Illinois People’s Action
A $325 loan should not lead to a family’s economic ruin—but for millions of people in the United States, a small short-term loan is the hook into a cycle of debt and despair.
More than 12 million people borrow money from so-called payday lenders who market their loans as a short-term fix for unexpected expenses. In reality, the loan has a very long life. It is typically due in two weeks and the interest is legally allowed to reach a jaw-dropping annual percentage rate (APR) of 400 percent. So the typical payday borrower eventually pays back $793 for a $325 loan. Frequently, the initial loan is rolled over into another loan to pay off the first one. Sadly, more than 80% of the people who visit the 20,000 payday loans shops in poor neighborhoods across the United States are repeat customers.

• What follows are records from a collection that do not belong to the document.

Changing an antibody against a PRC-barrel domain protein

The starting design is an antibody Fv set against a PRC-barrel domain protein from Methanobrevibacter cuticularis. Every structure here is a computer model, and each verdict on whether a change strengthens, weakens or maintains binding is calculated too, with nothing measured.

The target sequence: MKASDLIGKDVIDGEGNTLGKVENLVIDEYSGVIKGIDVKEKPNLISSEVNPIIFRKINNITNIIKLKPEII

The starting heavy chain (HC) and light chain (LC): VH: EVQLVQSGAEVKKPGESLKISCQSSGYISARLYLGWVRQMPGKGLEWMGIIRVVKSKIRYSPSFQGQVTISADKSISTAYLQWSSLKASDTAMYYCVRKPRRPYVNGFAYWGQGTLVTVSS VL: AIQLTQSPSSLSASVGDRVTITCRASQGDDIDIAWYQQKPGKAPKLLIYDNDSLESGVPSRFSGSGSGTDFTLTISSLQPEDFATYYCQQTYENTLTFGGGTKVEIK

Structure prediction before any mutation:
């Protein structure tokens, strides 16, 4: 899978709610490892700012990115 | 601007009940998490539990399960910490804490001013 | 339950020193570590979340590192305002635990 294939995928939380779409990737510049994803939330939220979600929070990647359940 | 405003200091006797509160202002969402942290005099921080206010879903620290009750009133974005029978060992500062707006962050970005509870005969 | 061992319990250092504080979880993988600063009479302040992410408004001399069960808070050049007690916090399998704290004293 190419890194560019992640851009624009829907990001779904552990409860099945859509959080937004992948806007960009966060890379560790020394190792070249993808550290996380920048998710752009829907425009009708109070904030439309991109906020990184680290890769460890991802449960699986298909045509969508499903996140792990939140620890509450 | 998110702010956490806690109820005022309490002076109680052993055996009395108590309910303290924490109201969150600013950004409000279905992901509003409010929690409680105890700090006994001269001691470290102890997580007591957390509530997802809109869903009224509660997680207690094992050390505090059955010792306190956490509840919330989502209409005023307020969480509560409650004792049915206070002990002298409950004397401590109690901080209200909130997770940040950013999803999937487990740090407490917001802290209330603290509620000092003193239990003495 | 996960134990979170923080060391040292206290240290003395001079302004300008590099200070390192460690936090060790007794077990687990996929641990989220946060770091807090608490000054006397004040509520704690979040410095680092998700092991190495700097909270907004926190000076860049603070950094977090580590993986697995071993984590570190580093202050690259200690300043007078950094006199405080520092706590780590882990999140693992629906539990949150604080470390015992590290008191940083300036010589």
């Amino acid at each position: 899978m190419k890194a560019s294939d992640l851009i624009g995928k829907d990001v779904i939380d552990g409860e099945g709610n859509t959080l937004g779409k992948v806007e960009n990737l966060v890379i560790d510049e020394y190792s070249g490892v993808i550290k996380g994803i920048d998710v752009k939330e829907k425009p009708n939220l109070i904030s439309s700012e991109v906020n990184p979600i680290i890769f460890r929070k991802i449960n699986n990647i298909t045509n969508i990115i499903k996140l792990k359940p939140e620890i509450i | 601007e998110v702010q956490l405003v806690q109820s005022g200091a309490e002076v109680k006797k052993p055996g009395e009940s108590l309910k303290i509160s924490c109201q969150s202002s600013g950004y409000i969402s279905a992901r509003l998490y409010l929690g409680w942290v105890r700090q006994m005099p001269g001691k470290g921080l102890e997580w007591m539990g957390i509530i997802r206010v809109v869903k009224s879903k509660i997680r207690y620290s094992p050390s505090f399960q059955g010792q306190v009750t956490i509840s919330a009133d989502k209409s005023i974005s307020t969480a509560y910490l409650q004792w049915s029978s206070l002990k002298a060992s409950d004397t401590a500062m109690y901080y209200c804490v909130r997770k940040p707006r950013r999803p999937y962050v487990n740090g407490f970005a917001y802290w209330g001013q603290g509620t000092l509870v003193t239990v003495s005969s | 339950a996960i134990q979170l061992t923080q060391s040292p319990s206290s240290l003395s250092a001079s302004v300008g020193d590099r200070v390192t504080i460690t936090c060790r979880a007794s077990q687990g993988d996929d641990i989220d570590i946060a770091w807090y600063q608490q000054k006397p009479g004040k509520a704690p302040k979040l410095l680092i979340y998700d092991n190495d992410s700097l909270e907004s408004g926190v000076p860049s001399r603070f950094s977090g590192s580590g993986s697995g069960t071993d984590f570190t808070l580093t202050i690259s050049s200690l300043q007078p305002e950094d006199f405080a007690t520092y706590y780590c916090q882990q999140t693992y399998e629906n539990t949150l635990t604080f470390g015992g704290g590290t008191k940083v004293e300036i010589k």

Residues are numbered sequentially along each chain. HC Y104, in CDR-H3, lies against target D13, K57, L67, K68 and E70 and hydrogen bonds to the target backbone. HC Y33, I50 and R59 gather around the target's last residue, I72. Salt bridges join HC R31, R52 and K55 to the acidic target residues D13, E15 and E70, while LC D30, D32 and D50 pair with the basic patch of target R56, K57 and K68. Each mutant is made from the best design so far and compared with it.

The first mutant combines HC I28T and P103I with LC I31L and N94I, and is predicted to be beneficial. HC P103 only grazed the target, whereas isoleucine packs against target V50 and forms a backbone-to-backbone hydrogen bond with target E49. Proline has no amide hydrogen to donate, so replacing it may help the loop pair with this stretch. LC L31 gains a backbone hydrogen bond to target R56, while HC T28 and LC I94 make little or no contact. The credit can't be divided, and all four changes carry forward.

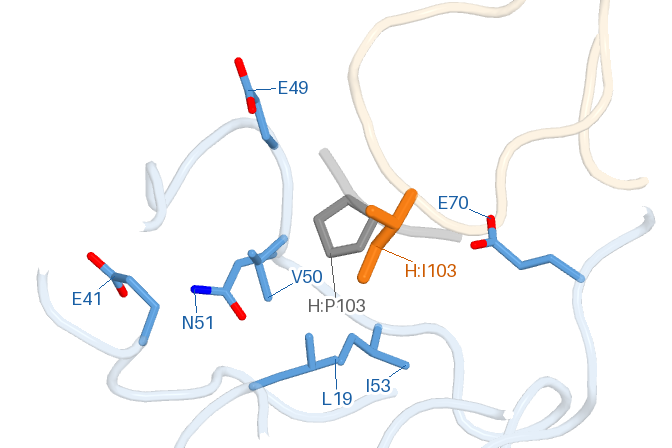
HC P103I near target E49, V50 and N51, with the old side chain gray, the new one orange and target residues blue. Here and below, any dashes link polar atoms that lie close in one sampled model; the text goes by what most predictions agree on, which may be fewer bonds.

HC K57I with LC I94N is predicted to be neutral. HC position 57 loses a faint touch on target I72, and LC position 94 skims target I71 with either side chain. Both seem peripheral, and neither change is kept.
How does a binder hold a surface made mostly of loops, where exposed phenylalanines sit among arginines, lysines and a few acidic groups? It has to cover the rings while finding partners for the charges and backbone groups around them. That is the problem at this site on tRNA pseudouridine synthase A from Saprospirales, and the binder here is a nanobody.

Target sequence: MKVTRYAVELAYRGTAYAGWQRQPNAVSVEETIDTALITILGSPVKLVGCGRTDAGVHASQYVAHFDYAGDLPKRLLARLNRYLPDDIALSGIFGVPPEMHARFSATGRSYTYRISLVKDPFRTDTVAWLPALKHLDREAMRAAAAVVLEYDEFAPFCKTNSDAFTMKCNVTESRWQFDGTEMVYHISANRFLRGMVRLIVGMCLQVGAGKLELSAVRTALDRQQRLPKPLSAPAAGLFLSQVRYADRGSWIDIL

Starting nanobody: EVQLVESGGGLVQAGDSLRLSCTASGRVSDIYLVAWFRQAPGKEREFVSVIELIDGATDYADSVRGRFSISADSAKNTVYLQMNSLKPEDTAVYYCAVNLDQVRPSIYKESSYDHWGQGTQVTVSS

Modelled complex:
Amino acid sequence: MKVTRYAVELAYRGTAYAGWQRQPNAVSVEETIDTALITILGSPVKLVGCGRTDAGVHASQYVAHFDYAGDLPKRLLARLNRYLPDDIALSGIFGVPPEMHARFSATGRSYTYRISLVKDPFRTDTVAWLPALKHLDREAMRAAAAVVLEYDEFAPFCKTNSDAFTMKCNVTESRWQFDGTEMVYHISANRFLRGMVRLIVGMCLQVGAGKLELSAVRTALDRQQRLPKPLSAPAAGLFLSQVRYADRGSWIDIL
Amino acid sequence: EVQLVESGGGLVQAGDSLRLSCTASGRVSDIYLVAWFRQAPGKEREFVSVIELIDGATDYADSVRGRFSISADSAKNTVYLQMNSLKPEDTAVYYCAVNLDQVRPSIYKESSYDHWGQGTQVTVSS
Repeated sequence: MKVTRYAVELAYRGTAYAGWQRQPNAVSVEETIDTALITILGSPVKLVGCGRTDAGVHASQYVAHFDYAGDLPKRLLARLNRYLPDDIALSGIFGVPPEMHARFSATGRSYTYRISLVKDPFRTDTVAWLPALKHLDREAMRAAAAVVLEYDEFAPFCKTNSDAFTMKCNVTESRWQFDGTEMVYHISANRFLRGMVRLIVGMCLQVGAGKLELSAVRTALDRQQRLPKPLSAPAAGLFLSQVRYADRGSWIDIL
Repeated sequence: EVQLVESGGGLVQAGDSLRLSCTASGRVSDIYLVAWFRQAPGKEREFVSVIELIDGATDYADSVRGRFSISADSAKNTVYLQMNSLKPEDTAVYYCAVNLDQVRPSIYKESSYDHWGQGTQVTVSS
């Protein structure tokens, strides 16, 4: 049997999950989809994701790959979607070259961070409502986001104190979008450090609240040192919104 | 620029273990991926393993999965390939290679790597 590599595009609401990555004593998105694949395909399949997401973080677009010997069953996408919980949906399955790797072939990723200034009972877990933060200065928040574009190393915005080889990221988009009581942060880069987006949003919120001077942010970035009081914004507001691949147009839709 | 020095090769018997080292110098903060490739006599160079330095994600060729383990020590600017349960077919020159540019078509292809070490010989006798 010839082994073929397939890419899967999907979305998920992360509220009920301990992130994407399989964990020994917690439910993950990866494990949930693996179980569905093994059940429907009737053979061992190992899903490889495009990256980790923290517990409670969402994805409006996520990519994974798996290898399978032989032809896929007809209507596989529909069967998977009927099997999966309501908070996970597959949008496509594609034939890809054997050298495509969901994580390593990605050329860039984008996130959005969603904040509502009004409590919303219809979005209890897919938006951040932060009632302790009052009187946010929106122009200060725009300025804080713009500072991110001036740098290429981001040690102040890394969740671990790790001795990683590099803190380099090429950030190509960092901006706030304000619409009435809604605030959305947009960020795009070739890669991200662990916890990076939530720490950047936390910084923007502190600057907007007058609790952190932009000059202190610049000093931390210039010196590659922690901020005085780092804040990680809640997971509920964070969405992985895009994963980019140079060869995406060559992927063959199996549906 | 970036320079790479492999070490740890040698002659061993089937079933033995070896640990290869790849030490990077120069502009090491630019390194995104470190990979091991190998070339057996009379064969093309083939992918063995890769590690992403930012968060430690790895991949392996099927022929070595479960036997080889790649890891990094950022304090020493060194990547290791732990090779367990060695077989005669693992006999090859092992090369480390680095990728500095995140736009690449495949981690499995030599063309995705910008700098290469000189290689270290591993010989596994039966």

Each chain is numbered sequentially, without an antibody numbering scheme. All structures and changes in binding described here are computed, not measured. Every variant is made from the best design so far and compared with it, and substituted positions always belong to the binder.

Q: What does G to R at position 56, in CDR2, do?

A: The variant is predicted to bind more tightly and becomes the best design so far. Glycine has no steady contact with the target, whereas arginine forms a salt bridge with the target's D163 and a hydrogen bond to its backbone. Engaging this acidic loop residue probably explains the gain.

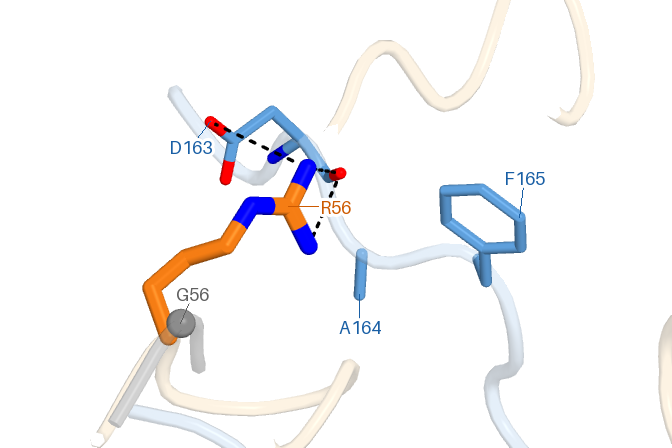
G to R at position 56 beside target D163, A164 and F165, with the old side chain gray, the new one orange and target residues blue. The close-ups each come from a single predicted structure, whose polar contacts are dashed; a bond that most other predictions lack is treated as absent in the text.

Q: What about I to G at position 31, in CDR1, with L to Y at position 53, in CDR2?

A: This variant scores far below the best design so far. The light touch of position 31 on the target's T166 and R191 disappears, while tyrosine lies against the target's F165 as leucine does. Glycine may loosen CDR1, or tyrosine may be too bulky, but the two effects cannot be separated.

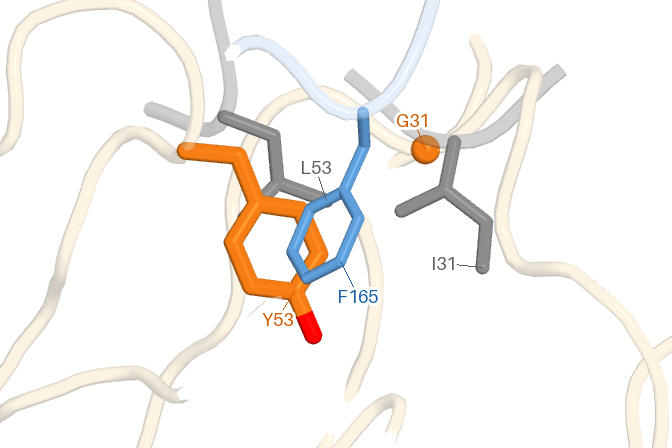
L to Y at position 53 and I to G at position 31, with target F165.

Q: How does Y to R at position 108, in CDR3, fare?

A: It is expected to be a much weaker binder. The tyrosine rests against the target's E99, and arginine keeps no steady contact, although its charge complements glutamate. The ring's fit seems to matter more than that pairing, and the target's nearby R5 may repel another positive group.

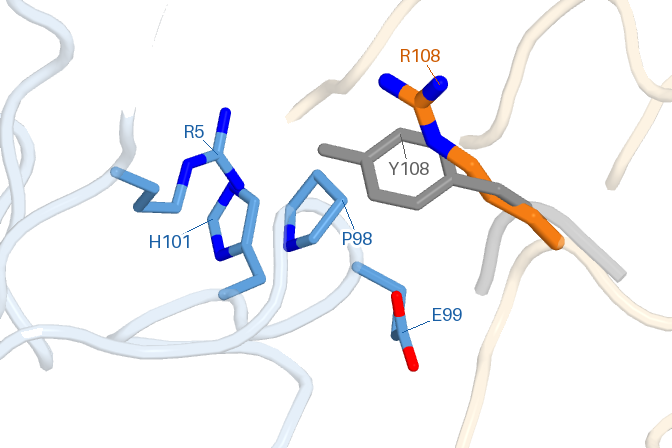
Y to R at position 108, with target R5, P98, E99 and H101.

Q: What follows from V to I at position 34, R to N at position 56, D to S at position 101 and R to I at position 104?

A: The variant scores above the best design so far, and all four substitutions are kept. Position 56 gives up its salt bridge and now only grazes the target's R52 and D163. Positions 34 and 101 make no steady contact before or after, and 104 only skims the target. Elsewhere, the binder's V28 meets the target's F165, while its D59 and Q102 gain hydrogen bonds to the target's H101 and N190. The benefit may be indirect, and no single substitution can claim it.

Monies spent on interest cannot be used for other needs, like food, shelter, clothing and utilities. The endless cycle of borrowing pulls families and communities into its vortex.
With grants from CCHD, interfaith community groups like Illinois People’s Action (IPA) are working to pass state and local legislation to cap interest rates on payday loans. Federal laws prohibit lenders from charging military personnel more than 36% annual interest, but no such rules apply to civilian borrowers. IPA points to the Biblical injunctions against predatory lending and helps parishioners seek justice for low-income people with few options. IPA is meeting with banks and credit unions to identify lenders willing to offer a conscionable interest rate to low-income borrowers.